Russia’s military buildup along its border with Ukraine is testing the possibility of a Moscow-Beijing axis lining up against the U.S. and its allies.
Russian leader Vladimir Putin’s meeting with Chinese counterpart Xi Jinping in Beijing this month fed speculation that a new alliance could form between the two great powers as they face off with the U.S. over a range of issues.
Russia and China have backed each other’s positions on opposing a NATO expansion in former Soviet republics and buttressing China’s claim to the self-governing island of Taiwan.
But the relationship remains lopsided. China’s confident rise as an economic and political force contrasts with Russia’s growing isolation and reversion to Cold War tactics of intimidation and bullying.
China also remains opposed to actions that could damage its territorial ambitions, from the South China Sea and Taiwan to the Indian border.

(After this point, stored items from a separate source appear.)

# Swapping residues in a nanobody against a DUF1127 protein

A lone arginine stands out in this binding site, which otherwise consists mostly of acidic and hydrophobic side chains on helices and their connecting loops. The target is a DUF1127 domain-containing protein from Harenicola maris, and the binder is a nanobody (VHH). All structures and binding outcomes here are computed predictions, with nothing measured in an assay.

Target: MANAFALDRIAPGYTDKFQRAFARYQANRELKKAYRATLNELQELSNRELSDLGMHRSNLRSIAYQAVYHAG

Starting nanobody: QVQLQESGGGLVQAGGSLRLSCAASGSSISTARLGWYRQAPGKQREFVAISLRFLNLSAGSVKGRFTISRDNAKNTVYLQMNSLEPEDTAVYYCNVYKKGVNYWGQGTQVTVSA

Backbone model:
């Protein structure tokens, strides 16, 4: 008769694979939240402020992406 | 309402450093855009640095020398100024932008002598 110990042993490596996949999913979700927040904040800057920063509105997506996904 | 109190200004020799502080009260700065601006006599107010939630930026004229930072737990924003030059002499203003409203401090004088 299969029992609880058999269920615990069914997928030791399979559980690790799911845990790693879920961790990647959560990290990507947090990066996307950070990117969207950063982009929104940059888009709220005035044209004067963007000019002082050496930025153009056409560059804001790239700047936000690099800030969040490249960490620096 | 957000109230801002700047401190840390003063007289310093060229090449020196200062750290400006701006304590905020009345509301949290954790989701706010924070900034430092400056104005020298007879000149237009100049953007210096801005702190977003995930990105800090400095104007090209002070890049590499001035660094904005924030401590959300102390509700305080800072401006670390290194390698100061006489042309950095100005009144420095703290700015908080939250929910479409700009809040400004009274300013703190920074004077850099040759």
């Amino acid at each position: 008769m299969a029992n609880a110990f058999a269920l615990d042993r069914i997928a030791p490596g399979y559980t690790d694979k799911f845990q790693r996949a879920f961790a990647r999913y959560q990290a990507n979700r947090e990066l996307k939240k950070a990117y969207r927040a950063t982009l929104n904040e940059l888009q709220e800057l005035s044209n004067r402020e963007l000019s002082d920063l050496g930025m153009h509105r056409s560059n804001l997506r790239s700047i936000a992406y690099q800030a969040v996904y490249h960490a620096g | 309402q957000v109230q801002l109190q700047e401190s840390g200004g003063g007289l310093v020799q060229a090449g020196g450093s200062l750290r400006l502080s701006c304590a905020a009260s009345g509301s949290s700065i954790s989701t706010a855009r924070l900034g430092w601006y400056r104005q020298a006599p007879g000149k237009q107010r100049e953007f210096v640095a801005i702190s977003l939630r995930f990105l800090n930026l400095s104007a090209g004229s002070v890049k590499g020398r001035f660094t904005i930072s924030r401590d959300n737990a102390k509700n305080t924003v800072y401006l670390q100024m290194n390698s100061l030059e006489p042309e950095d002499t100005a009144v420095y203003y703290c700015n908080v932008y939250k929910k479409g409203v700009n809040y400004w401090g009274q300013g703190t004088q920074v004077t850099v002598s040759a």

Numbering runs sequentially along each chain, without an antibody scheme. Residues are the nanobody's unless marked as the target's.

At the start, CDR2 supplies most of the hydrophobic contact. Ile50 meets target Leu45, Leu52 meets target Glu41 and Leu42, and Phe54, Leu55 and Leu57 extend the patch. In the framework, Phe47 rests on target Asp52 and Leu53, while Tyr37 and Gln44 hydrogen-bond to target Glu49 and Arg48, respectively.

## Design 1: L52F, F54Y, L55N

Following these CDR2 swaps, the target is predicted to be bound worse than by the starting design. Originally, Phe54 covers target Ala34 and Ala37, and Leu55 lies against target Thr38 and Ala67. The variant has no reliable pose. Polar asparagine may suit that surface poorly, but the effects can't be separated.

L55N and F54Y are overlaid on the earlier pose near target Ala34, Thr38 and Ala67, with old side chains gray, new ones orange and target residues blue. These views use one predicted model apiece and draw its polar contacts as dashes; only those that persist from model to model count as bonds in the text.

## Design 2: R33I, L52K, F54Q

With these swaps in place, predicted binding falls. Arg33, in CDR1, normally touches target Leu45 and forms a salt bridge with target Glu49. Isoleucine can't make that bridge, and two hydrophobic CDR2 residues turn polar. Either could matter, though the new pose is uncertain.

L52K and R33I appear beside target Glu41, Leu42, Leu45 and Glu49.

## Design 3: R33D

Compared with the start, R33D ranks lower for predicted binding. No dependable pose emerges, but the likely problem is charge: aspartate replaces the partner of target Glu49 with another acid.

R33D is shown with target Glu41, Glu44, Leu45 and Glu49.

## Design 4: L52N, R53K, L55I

China has not criticized Russia over its moves against Ukraine, and has joined in verbal attacks on Washington and its allies. Addressing the Munich Security Conference over the weekend, Chinese Foreign Minister Wang Yi lashed out against the U.S., accusing “a certain power” of “stirring-up antagonism.”, according to AP.
However, in response to a question from conference Chairman Wolfgang Ischinger, Wang said the “sovereignty, independence and territorial integrity of any country should be respected and safeguarded, because this is a basic norm of international relations.”
“Ukraine is no exception,” Wang added.
He also stated that major powers should act in defense of global peace and no country should “repeat the past mistake of forging rival alliances.”
That chimes with China’s longstanding opposition to military alliances and often invoked — but often breached in practice — policy of non-interference in other countries’ internal affairs.
The comments were also in keeping with Beijing’s quest to replace a global order underpinned by alliances it considers threatening to its own development. Those include NATO and newer groupings joining the U.S. with Japan, India, Australia and other states with which China has substantial foreign policy disputes.
China is not putting its weight behind Russia’s foreign policy gambits, but the frostiness in relations with Washington shows no sign of thawing, said Shi Yinhong, a professor of international relations and director of the Center on American Studies at Beijing’s Renmin University of China.
“I believe that the Chinese government will continue to take care of China itself in the first place rather than take care of Russia,” Shi said. In the meantime, relations with Washington will remain fraught, particularly over the issue of Taiwan.
Beijing blames heightened tensions with the U.S. on what it calls a false depiction of China as a strategic rival.
This week marks the 50th anniversary of Richard Nixon’s visit to China that led to the establishment of formal diplomatic ties in 1979 and a new era of trade and economic relations. No joint celebrations have been announced.